What is needed: Find the lines of data that contain the string "tyrosine", then list them.

Given information:
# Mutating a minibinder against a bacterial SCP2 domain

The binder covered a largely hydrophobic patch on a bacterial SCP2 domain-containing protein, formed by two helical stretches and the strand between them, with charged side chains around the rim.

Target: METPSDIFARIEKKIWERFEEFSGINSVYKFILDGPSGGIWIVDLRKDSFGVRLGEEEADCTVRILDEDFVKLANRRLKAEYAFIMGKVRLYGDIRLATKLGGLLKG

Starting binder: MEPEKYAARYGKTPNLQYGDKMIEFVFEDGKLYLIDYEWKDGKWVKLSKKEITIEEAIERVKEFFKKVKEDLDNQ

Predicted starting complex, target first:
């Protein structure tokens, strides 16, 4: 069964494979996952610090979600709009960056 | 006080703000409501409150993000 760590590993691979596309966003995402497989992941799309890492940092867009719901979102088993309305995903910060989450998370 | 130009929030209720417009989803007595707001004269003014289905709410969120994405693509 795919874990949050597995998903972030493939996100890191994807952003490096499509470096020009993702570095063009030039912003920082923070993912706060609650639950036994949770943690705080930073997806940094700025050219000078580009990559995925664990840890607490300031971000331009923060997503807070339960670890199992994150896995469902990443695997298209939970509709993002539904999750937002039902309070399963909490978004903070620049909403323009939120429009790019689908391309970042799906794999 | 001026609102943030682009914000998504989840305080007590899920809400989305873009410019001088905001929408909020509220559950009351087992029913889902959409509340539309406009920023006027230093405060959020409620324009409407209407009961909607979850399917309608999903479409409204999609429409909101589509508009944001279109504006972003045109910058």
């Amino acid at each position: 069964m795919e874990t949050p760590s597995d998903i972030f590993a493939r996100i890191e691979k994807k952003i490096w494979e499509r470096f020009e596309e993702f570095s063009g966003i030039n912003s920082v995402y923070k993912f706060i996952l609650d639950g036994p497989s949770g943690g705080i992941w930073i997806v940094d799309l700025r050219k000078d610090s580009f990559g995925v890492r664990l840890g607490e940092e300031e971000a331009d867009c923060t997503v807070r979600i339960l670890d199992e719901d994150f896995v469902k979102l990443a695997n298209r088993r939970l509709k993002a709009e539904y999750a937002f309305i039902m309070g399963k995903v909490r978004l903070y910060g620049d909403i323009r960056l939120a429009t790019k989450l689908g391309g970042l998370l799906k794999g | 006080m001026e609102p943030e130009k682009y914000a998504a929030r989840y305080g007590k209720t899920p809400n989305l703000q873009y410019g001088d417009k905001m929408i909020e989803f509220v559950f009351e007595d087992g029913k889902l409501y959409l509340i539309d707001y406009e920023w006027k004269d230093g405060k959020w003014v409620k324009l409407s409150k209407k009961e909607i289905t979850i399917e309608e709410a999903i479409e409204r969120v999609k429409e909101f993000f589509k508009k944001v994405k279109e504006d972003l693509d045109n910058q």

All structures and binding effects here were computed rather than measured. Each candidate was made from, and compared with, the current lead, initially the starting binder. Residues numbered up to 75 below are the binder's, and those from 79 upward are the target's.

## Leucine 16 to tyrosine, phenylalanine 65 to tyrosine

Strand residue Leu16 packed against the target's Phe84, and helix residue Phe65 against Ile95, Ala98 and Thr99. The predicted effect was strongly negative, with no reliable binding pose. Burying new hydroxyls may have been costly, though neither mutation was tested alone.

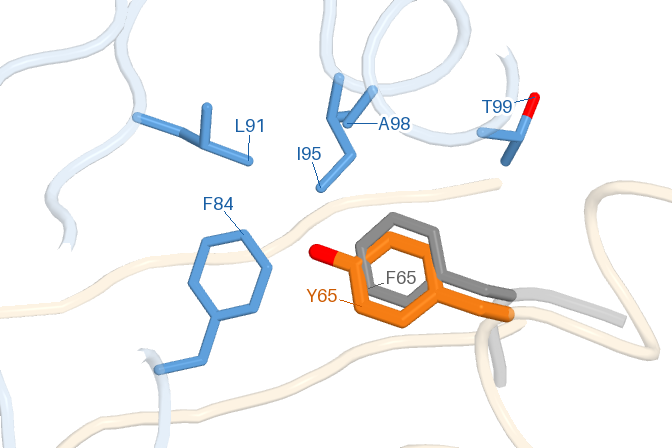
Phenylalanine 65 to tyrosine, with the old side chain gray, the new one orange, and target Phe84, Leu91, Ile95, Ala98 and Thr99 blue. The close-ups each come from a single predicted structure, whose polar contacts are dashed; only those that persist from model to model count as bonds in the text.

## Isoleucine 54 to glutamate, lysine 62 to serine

Task output:
## Leucine 16 to tyrosine, phenylalanine 65 to tyrosine
Phenylalanine 65 to tyrosine, with the old side chain gray, the new one orange, and target Phe84, Leu91, Ile95, Ala98 and Thr99 blue. The close-ups each come from a single predicted structure, whose polar contacts are dashed; only those that persist from model to model count as bonds in the text.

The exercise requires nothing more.